- Roxie Joynes Doles (later Campanella) from a 1954 newspaper photo
- Born: Roxie Joynes June 22, 1916 Cape Charles, Virginia
- Died: March 14, 2004 (age 87) Woodland Hills, California
- Other name: Roxie Doles
- Occupations: Nurse, showgirl, philanthropist
- Spouse(s): John T. Doles, Roy Campanella

= Roxie Joynes Campanella =

American showgirl

Roxie Joynes Campanella (June 22, 1916 – March 14, 2004), was an American nurse, showgirl, socialite and philanthropist. As the third wife of baseball star Roy Campanella, she was active on behalf of people with spinal cord injuries.

==Early life and education==
Roxie Joynes was born in Cape Charles, Virginia, the daughter of Samson Shawnee Joynes and Emily Young Joynes. She attended Tidewater Institute, a Black school in Cheriton, Virginia, and was a nursing student at St. Philip's Hospital, a Black hospital and nursing school in Richmond, Virginia.

==Career==
Joynes was a model and showgirl in the 1940s. She won a prize in a costume contest at the 1941 Artists and Models Ball in Chicago. She appeared as a dancer in the soundie Caldonia (1945) and the feature Reet, Petite, and Gone (1947). Her stage credits included a role in Dream with Music on Broadway. During her first marriage, she was active in Harlem society, as a member of The Moles, and of Sigma Wives, the women's auxiliary of the Black fraternal organization Phi Beta Sigma. She also organized other young women to campaign for her husband in 1950, and worked as a hostess on a cruise ship.

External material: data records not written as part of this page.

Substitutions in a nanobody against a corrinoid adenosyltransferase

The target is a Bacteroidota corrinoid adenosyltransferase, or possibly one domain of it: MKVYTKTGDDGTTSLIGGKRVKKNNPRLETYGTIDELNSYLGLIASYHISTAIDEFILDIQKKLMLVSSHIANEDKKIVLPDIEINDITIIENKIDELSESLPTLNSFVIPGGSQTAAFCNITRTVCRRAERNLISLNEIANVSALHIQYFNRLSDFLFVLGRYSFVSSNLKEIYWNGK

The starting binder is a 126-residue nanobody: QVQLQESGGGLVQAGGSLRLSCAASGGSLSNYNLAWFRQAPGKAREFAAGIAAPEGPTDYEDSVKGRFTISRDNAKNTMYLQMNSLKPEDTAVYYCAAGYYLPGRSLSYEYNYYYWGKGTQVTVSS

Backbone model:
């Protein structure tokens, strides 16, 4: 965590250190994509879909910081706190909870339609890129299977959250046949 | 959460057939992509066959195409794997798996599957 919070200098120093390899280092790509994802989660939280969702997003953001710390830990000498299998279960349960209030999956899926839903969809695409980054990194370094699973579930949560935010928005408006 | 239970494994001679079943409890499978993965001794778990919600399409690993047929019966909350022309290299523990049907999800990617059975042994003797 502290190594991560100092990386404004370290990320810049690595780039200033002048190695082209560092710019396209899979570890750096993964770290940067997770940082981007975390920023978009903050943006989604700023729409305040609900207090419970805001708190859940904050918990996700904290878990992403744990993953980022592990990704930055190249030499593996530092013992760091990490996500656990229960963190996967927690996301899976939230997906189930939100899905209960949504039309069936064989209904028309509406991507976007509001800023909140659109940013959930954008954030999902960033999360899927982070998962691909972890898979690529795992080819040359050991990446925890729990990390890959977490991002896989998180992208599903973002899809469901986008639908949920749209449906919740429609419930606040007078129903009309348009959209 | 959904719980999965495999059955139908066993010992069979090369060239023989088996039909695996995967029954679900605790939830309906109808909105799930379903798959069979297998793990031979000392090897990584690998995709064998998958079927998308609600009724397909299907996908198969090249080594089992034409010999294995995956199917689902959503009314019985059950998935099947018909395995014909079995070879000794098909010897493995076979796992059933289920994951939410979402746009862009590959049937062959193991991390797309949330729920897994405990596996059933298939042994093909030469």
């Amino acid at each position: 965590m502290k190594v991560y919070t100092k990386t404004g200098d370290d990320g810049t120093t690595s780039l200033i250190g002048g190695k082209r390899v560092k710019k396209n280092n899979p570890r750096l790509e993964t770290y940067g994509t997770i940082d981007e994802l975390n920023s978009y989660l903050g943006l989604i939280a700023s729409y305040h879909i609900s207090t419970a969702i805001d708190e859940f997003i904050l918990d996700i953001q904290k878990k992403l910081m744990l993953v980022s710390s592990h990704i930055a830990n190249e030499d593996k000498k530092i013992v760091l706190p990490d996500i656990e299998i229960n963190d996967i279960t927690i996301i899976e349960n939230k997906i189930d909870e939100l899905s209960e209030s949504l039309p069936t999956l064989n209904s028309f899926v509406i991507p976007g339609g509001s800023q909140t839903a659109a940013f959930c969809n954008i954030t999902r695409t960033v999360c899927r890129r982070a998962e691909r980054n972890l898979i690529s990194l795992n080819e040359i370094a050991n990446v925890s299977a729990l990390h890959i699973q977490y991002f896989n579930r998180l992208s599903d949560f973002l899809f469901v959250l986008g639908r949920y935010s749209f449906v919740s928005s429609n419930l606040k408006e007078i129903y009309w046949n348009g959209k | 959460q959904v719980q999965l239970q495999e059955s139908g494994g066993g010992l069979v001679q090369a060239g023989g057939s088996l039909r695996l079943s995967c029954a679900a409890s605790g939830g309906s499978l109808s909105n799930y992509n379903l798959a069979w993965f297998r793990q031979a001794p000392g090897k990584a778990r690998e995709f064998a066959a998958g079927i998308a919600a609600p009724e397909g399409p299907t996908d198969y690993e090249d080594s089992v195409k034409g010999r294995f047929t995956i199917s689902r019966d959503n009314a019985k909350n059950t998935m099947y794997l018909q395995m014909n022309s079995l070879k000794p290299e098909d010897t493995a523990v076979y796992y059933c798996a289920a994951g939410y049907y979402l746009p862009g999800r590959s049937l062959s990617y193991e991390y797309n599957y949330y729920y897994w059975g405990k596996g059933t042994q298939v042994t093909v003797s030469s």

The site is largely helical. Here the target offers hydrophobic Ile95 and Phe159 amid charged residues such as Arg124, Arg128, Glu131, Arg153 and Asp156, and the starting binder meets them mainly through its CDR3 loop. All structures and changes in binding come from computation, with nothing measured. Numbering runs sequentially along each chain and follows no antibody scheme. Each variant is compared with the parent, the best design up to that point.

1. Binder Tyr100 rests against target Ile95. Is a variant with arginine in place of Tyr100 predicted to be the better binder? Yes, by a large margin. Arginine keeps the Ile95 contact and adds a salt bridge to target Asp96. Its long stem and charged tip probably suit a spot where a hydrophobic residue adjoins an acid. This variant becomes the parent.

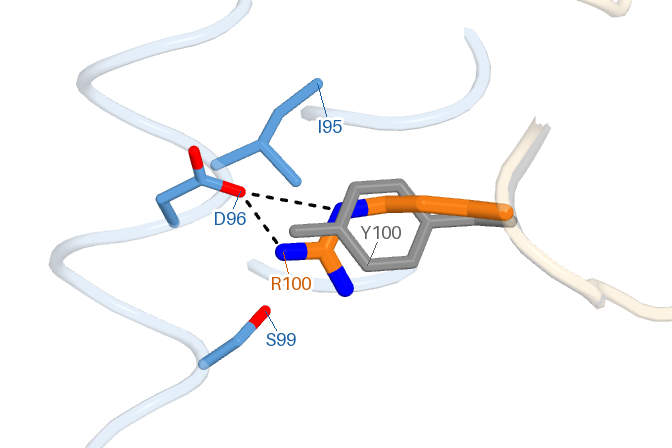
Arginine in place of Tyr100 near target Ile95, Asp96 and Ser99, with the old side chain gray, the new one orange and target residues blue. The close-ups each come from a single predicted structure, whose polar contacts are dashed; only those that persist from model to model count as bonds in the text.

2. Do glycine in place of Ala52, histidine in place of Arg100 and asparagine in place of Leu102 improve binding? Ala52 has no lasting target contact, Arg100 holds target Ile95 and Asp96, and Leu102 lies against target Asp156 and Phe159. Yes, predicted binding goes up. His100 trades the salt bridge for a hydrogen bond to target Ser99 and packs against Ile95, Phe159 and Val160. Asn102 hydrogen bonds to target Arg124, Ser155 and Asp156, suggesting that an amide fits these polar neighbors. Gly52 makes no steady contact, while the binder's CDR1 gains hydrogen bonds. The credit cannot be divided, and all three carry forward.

Joynes married former Brooklyn Dodgers baseball player Roy Campanella in 1964, about six years after he was paralyzed in a 1958 car accident. The couple regularly attended games at Dodger Stadium in Los Angeles, and visited newly paralyzed people in rehabilitation. She continued to attend games and visit hospital patients alone, after Campanella's 1993 death.

The Roy and Roxie Campanella Foundation was established in 1994, to provide scholarships to students in physical therapy programs, and equipment for people with spinal cord injuries. In 2003, she auctioned souvenirs of Campanella's baseball career to raise over $60,000 for the foundation's work.

==Personal life==
Joynes married twice. Her first husband was attorney and politician John T. Doles Jr. They married in 1947, and had two children, Joni and John. They divorced in the early 1960s. She married her neighbor Roy Campanella in 1964, and he adopted her children. She died from colon cancer in 2004, at the age of 87 (not 77, as reported in the Los Angeles Times), in Woodland Hills, California. "Roxie was a remarkable woman," said announcer Vin Scully on the occasion. "She was a true inspiration, just as Roy was."